Lindsay James (née Beals, born 1980) is an American politician and Presbyterian minister serving as a member of the Iowa House of Representatives from the 71st district since 2019. A member of the Democratic Party, she represents part of Dubuque County and serves as House minority whip. She is the Democratic nominee in the 2026 election in Iowa's 2nd congressional district.

==Early life and education==
Born in Portland, Oregon, James graduated from West Linn High School in 1999. She obtained a degree in communications from Santa Clara University in 2003 and earned a Masters of Divinity from Fuller Theological Seminary in 2007.

==Ministry career==
James was a minister for Menlo Park Presbyterian Church from 2007 to 2010, an interfaith chaplain for Endicott College from 2012 to 2015, and an associate pastor for Westminster Presbyterian Church from 2016 to 2017. Starting in 2015, she worked as an adjunct professor at the University of Dubuque. In 2017, James co-founded and served as director of the Loras College Peace Institute.

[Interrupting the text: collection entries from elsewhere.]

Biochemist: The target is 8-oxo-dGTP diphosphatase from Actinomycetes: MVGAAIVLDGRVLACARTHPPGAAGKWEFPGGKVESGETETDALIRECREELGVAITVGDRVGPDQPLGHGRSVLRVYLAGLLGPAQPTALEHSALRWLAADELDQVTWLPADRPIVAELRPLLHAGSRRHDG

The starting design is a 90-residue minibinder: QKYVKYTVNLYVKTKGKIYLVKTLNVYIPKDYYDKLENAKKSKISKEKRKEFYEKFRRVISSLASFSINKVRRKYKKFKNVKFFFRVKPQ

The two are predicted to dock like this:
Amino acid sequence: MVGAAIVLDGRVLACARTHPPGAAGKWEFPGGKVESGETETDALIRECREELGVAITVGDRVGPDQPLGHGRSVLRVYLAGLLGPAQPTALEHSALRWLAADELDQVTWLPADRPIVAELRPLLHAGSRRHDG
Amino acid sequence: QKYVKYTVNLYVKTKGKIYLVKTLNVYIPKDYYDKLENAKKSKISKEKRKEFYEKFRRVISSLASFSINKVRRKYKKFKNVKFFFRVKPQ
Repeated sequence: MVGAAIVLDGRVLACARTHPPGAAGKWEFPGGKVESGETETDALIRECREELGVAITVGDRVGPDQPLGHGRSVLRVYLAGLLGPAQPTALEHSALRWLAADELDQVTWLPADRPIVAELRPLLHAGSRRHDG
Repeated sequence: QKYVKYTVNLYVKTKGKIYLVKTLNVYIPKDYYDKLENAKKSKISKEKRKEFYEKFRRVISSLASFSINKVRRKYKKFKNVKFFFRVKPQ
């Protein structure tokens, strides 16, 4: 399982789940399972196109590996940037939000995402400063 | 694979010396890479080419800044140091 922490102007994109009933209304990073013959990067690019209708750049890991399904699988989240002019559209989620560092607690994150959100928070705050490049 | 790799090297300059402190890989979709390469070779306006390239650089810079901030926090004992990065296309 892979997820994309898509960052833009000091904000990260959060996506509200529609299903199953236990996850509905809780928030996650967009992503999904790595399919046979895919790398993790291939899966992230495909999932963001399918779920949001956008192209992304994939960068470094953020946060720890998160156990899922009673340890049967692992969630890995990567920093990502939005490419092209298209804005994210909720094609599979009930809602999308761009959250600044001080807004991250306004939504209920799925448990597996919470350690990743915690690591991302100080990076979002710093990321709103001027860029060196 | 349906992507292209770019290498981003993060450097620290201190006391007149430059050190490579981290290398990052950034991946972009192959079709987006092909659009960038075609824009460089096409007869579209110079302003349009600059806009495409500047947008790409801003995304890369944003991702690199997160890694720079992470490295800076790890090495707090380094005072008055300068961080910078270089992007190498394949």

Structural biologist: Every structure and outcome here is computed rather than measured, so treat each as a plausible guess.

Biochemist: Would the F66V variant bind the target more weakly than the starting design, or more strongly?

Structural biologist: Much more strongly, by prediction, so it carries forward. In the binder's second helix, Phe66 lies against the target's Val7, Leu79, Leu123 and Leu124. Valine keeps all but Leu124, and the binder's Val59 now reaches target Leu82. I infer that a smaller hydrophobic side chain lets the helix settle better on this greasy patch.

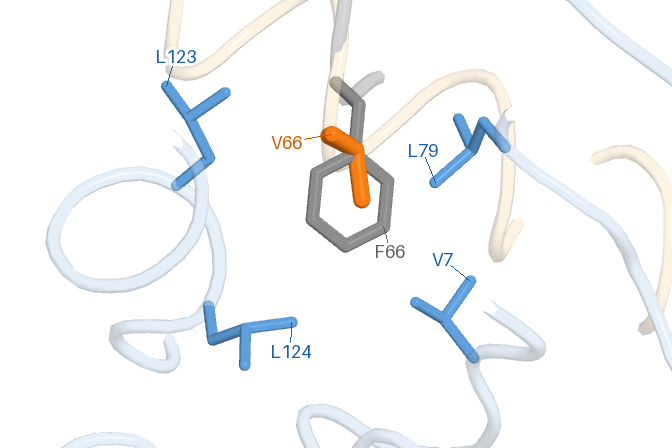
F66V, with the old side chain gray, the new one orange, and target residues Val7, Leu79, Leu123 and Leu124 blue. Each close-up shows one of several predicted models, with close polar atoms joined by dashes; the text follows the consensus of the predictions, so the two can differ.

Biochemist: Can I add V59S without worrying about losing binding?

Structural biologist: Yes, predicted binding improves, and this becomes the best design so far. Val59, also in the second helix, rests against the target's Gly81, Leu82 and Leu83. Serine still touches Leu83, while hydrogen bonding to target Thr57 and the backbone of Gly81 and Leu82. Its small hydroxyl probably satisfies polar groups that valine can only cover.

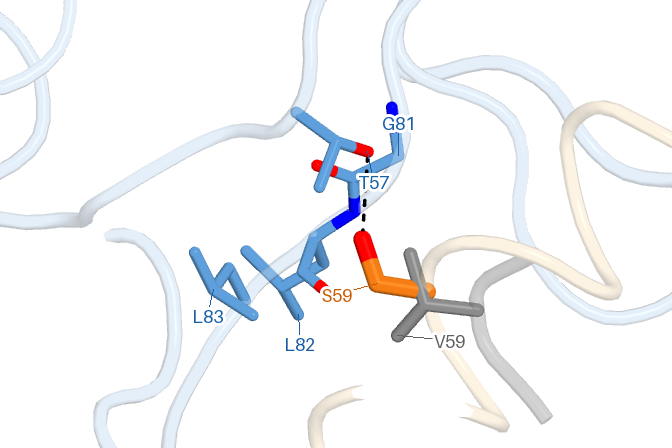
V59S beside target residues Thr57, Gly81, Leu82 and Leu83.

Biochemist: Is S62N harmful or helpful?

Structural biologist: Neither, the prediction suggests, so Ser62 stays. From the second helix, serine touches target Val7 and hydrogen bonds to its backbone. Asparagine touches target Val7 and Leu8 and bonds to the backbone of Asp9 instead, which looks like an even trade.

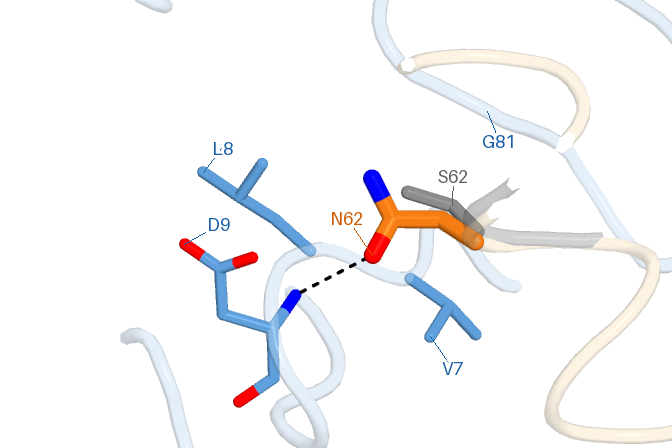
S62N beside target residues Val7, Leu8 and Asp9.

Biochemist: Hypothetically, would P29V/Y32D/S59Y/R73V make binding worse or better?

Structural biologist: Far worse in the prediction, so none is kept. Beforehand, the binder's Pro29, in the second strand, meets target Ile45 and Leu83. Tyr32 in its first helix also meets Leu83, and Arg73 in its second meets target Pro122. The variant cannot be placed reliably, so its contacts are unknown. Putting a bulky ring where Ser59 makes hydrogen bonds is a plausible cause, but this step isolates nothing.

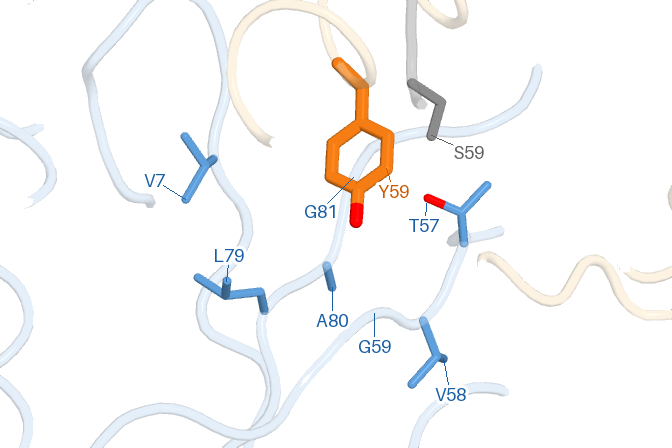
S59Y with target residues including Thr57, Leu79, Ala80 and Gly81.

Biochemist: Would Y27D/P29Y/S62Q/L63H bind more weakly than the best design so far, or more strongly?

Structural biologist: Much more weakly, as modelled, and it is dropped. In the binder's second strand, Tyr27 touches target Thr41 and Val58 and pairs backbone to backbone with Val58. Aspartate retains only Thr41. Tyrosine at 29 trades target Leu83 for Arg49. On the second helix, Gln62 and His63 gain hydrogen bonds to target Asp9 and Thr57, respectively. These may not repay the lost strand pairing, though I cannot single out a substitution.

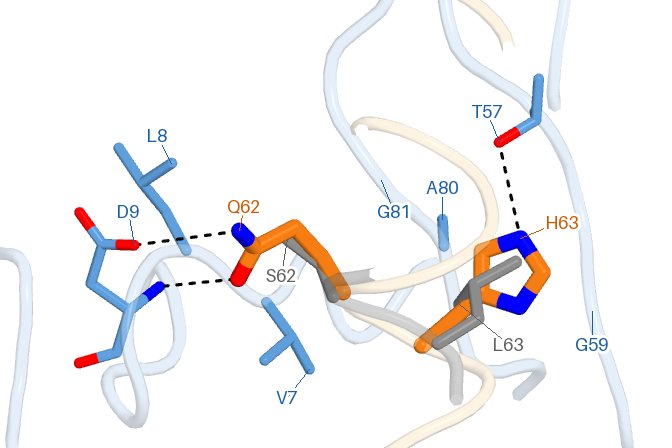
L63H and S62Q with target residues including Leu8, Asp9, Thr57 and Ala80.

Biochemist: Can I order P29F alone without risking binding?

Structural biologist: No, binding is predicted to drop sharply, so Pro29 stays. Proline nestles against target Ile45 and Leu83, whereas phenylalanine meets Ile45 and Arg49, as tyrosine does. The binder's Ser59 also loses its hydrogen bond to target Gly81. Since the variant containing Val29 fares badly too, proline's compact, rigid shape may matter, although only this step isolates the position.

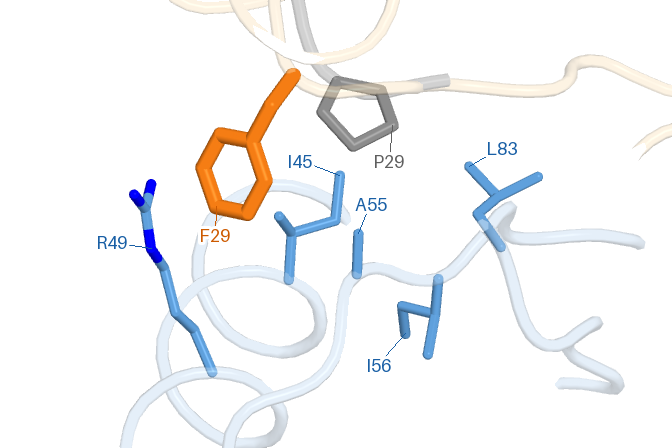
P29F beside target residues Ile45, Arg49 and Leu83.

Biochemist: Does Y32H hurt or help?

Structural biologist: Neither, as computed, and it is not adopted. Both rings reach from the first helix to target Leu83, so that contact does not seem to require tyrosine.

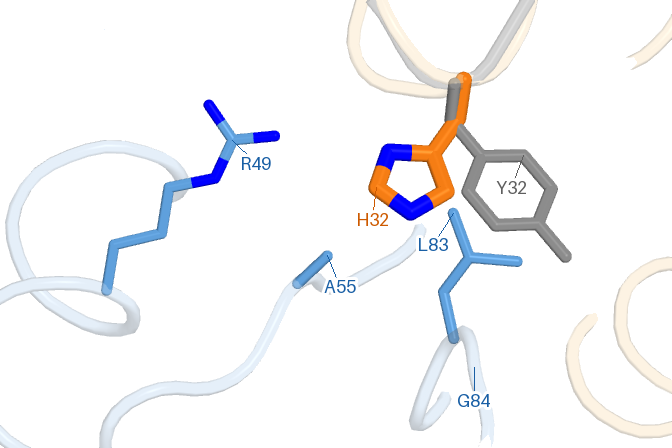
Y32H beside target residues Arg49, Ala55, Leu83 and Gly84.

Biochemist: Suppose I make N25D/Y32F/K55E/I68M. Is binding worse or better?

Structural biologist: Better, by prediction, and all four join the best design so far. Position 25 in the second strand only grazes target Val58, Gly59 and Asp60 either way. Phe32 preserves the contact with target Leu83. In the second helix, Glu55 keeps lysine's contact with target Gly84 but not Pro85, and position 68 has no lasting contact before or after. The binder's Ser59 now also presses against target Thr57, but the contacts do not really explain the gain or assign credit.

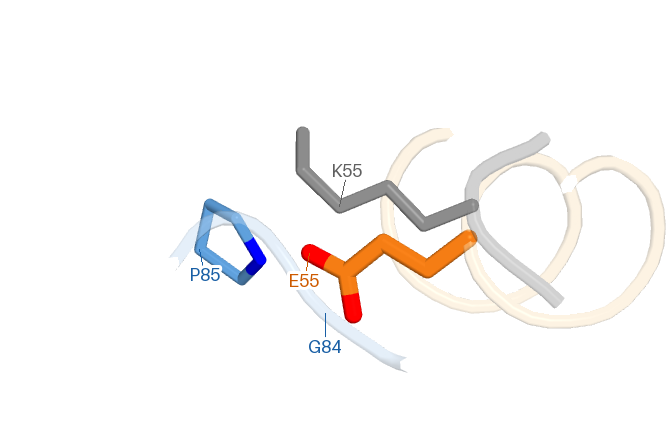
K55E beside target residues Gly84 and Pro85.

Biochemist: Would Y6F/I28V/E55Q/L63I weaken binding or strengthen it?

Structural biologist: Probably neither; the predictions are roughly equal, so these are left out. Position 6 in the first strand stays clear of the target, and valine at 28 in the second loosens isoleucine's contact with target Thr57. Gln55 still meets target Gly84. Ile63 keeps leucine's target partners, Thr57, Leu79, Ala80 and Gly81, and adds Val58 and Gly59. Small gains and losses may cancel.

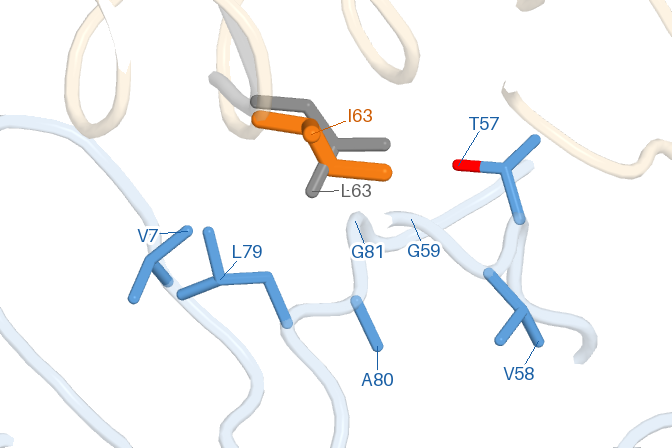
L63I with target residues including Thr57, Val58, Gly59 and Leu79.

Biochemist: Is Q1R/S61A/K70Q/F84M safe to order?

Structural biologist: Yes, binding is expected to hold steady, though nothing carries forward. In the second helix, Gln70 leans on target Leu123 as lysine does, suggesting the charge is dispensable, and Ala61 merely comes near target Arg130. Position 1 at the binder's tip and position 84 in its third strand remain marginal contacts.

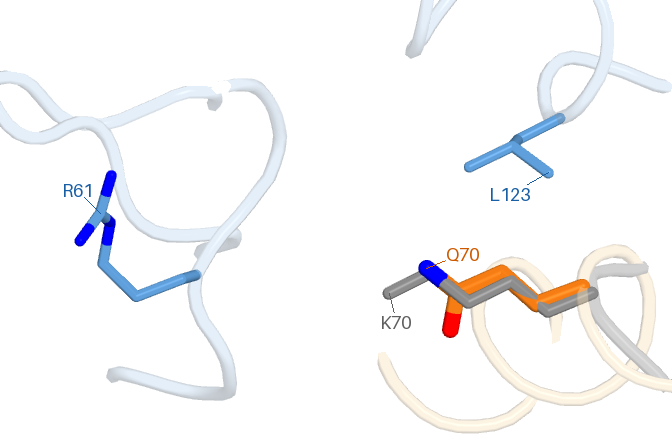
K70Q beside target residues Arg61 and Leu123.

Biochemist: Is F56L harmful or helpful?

== Iowa House of Representatives ==
In 2018, James was elected to the Iowa House of Representatives for the 99th district, where incumbent Democrat Abby Finkenauer retired to successfully run for the U.S. House. She faced Brad Cavanagh and Pat Cullen in the Democratic primary election. She defeated Republican nominee Pauline Chilton in the general election with 60% of the vote.

In 2020, James again faced Republican nominee Pauline Chilton and won re-election with 56.6% of the vote. Following redistricting, James was redrawn into the 71st district and re-elected in 2022. She won a fourth term in 2024, defeating Republican nominee James McClain with 56.1% of the vote.

In 2022, she was elected to the House's Democratic leadership team as Minority Whip. In 2026, she sponsored legislation applicable to mobile homes that would limit rent increases and place restrictions on the termination of rental agreements.

In the Iowa House, James serves on the Environmental Protection Committee. She previously served on the Education, Human Resources, and Ways and Means committees, and was ranking member of the Government Oversight and Judiciary committees.

== 2026 U.S. House of Representatives campaign ==

On August 19, 2025, James announced her campaign for Iowa's 2nd congressional district against incumbent Republican Ashley Hinson in the 2026 United States House of Representatives elections. James said that she would focus on health care and housing costs, Iowa's growing cancer rate, and economic issues. Hinson subsequently declared her candidacy for the U.S. Senate seat being vacated by retiring Republican Senator Joni Ernst.

==Electoral history==

| Election | Political result |  | Candidate |  | Party | Votes | % |
| Iowa House of Representatives elections, 2018 District 99 Turnout: 14,054 |  | Democratic hold |  | Lindsay James | Democratic | 8,476 | 60.31 |
|  | Pauline Chilton | Republican | 5,564 | 39.59 |

== Personal life ==
James lives in Dubuque, Iowa, with her husband, Christopher, and their two children.